I would call this guilt by association except there is no association between an Oberlin and the average public university or community college.
Eight years ago, something happens at a selective liberal arts college known for its unique and particular campus culture, and somehow it is supposed to represent what the vast majority of us are up to? I don’t know what to do about it, but I resent it.
This is not to say that minds aren’t sometimes changed on campuses. College campuses should be the sorts of places where these debates play out as new approaches are tried and old structures challenged. Knowledge is not fixed. Lord knows how true this is as I consider how much my own views of teaching and students have changed over the last eighteen years.
And you know what, I’m better for it. As an instructor, I am experiencing what University of North Georgia professor Matthew Boedy calls “kenosis” a process for “unlearning” where we make ourselves “nothing” in advance of becoming something different.
Boedy describes college for students as a period about “questioning, critical thinking, and rethinking. If a college experience merely affirms, it is not learning.” I think this holds equally true for me as an instructor. My own beliefs are challenged constantly by being among others who are engaging in a similar quest, particularly students.
Perhaps this is the root of some of the Republican discontent with colleges and universities, that institutions are indeed set up to foster this process of unmaking and remaking. There is an obvious tension between kenosis and training for employment and credentialing for the marketplace. When one chooses to become nothing what form they will take when remade is uncertain.

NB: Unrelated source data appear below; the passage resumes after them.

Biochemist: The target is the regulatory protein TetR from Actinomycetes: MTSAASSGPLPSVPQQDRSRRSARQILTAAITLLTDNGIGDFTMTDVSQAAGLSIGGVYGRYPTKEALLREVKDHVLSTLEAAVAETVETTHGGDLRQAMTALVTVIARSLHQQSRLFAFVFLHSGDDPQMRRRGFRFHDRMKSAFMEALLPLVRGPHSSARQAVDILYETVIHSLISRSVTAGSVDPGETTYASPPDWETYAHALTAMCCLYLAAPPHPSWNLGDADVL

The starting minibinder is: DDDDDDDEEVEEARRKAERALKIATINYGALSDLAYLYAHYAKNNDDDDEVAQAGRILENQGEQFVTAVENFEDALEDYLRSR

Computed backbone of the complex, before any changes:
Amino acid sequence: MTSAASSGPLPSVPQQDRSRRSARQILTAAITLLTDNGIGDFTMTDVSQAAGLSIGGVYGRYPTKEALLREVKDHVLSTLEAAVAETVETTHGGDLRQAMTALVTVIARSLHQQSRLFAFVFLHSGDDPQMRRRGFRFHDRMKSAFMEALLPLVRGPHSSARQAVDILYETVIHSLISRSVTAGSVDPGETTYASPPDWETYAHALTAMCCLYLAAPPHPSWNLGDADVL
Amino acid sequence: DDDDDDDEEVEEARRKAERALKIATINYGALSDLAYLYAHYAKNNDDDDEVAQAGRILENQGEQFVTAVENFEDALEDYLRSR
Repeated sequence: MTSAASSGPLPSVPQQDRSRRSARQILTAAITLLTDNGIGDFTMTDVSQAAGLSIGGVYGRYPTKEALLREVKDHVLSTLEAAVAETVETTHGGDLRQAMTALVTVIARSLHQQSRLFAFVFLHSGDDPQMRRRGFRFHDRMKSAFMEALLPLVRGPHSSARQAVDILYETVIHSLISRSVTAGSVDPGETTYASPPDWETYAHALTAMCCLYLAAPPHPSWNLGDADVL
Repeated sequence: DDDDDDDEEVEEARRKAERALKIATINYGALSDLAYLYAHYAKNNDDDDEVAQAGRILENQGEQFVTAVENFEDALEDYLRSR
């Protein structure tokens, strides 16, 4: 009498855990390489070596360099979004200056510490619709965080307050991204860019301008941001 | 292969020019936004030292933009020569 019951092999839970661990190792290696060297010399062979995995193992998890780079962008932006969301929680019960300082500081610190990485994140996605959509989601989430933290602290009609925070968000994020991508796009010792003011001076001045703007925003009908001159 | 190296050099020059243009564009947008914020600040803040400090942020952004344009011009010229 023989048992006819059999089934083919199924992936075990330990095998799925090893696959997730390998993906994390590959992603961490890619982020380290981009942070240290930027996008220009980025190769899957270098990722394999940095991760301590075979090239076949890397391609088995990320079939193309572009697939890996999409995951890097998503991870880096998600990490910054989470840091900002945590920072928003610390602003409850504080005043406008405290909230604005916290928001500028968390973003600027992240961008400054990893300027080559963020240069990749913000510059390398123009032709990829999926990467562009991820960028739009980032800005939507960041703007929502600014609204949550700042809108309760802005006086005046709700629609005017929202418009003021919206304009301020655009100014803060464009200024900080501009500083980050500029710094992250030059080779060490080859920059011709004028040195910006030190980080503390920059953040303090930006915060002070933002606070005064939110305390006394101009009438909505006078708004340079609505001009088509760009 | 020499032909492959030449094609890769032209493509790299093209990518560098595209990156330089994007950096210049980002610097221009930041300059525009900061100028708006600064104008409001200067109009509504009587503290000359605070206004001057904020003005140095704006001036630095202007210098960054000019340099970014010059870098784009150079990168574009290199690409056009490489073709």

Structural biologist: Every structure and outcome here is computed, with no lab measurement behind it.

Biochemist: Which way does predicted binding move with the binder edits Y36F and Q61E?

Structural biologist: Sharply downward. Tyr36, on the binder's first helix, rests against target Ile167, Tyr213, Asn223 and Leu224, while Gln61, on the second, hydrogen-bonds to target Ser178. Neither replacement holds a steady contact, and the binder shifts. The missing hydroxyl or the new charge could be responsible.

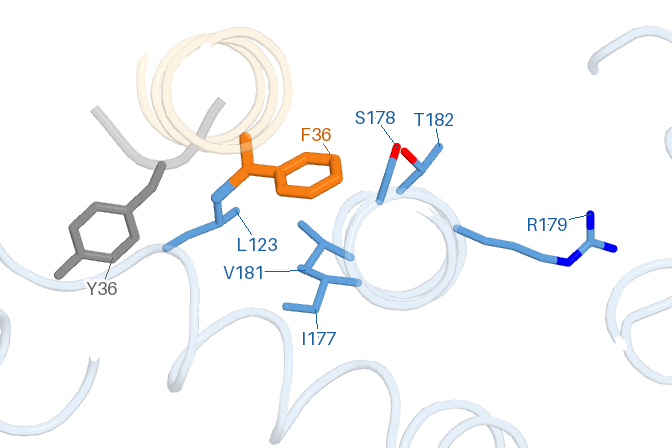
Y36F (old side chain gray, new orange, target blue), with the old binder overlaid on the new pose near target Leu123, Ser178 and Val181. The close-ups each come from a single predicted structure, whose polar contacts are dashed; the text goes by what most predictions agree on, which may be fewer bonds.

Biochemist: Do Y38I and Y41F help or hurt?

Personally, I find this thrilling, both as an individual who has had to re-invent himself several times over the years and as an instructor who gets to witness students forming themselves. The thought that I might be interested in indoctrinating them into becoming some kind of mini-me is anathema since that would ruin the whole process and I don’t like myself nearly enough to desire to create more of me. The fun is in seeing what students become under their own initiatives.
There are many problems with institutions – I write about them often – and instructors are not infallible – this guy, for example, seems to be up to some questionable stuff – but the vast majority of us are trying their best to do right by their students, regardless of who those students are and where they come from.
I’m sure this is entirely unconvincing to some. There is great investment in the myth of nefarious socialists brainwashing generations of students to hate America and its little dog too. I don’t know how to convince these folks otherwise. Do I point out that a lifelong Republican found no evidence that conservative students face no grade penalty from professors?
Do I tell the story of how I was invited to speak at a Cru (formerly Campus Crusade for Christ) dinner by two students who were convinced I was a believer (I am not) because of how often we spoke comfortably and at considerable about issues of faith in a contemporary literature class?
Nah. Those that are invested in the myth of a run amok faculty will not have it challenged. It is too useful, too convenient. I think it harms us all, but I’m an idealist that way. You might even call me a conservative since I think institutions of higher education are worth preserving, even as we invite more people who have not traditionally had access to them inside.
My only remedy is to just keep doing the job as best I can.